Also... I just responded to Lucian about this, but thought it relevant here as it comes from chapter 2, so I copied it:Chapter 2 The fear of death; Ehrman used the story of Gilgamesh to show the earliest recorded writings on the fear of death. Gilgamesh feared death and went on a quest for a plant that would give him immortality. There were some similarities to Ecclesiastes wisdom in this as well as a flood account. Ehrman used Socrates' musings about death before he took hemlock as a punishment for a crime. Socrates didn't fear death.
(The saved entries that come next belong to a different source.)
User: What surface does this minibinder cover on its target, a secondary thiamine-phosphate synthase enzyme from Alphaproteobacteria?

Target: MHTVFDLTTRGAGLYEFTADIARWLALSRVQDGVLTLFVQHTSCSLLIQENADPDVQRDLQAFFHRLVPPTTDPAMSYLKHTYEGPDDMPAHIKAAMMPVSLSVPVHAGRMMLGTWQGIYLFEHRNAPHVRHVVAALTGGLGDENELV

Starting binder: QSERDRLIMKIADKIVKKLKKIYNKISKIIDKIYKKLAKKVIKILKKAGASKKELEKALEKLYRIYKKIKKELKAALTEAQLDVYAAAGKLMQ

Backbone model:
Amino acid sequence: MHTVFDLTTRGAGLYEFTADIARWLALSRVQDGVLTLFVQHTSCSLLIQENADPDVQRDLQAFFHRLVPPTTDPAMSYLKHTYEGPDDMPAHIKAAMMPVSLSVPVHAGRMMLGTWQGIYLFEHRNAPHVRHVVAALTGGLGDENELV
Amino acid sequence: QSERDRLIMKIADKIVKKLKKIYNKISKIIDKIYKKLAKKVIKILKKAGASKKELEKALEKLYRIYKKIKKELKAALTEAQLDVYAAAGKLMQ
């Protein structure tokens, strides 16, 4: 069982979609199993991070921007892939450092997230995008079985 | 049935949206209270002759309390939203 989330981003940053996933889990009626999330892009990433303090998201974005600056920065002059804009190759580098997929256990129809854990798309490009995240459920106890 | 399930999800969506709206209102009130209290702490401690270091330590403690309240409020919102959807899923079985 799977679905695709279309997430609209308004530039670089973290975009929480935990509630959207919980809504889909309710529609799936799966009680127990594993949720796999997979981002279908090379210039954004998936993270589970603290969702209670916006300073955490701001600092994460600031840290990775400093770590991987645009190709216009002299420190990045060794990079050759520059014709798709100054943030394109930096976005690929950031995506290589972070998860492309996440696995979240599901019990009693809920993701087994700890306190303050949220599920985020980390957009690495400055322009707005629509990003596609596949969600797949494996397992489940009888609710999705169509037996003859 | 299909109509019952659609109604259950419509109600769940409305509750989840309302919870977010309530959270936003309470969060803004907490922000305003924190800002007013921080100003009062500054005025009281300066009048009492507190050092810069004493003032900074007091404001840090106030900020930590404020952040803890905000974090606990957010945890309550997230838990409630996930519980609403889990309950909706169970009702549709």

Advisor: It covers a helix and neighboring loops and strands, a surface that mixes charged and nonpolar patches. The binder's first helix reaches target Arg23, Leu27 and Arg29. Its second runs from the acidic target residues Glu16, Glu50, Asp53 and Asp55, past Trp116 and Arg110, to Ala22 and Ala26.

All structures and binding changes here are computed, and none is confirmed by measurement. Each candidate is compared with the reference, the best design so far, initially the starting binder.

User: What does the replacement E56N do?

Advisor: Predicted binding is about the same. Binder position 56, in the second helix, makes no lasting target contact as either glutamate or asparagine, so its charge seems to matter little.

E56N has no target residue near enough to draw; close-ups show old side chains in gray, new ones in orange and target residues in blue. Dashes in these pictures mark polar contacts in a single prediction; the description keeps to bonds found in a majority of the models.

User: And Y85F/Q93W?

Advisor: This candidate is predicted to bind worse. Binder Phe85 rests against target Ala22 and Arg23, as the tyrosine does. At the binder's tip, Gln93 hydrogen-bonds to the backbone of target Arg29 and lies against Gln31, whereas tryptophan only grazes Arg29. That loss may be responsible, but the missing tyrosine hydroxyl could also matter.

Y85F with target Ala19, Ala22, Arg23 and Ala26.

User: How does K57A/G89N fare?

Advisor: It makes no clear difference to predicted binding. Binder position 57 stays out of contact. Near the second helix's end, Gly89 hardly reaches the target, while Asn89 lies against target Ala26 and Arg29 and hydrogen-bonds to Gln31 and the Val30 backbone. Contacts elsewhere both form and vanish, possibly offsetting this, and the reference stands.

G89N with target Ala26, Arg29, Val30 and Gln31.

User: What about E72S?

He believed he did right in his life and would either experience a dreamless sleep or his soul would live on in a good place. meh
@5wize @The Pixie
There are amazing parallels between the eschatology of the Sadducees and Homer’s Odyssey with its bland shadowland of Hades where all souls are treated equal regardless of lives led as with the Sadducees Sheol, and the growing concept of eternal justice of the Pharisees that began to mimic Virgil’s Aeneas where the dead were sported consciously either to Elysium Fields or the path to Tartarus and doom where trials are mentioned such as moving boulders endlessly and being subject to the lash (Apocalypse of Peter) for not having confessed their sins in life. What is even more interesting is the later epic (Aeneas) even details the dead being owed second bodies by the fates and some would return to earth after a 1000 years.
Do you at least find those parallels interesting? Not so - Meh?
Considering these cultural evolutions in thinking going on all around the earlier OT world and later NT world doesn’t lend itself to thinking these influences would be the realm of blithe thinking. Thinking that this was all some unique, isolated, new and homogeneous Jewish and Christian revelation of God seems more blithe to me.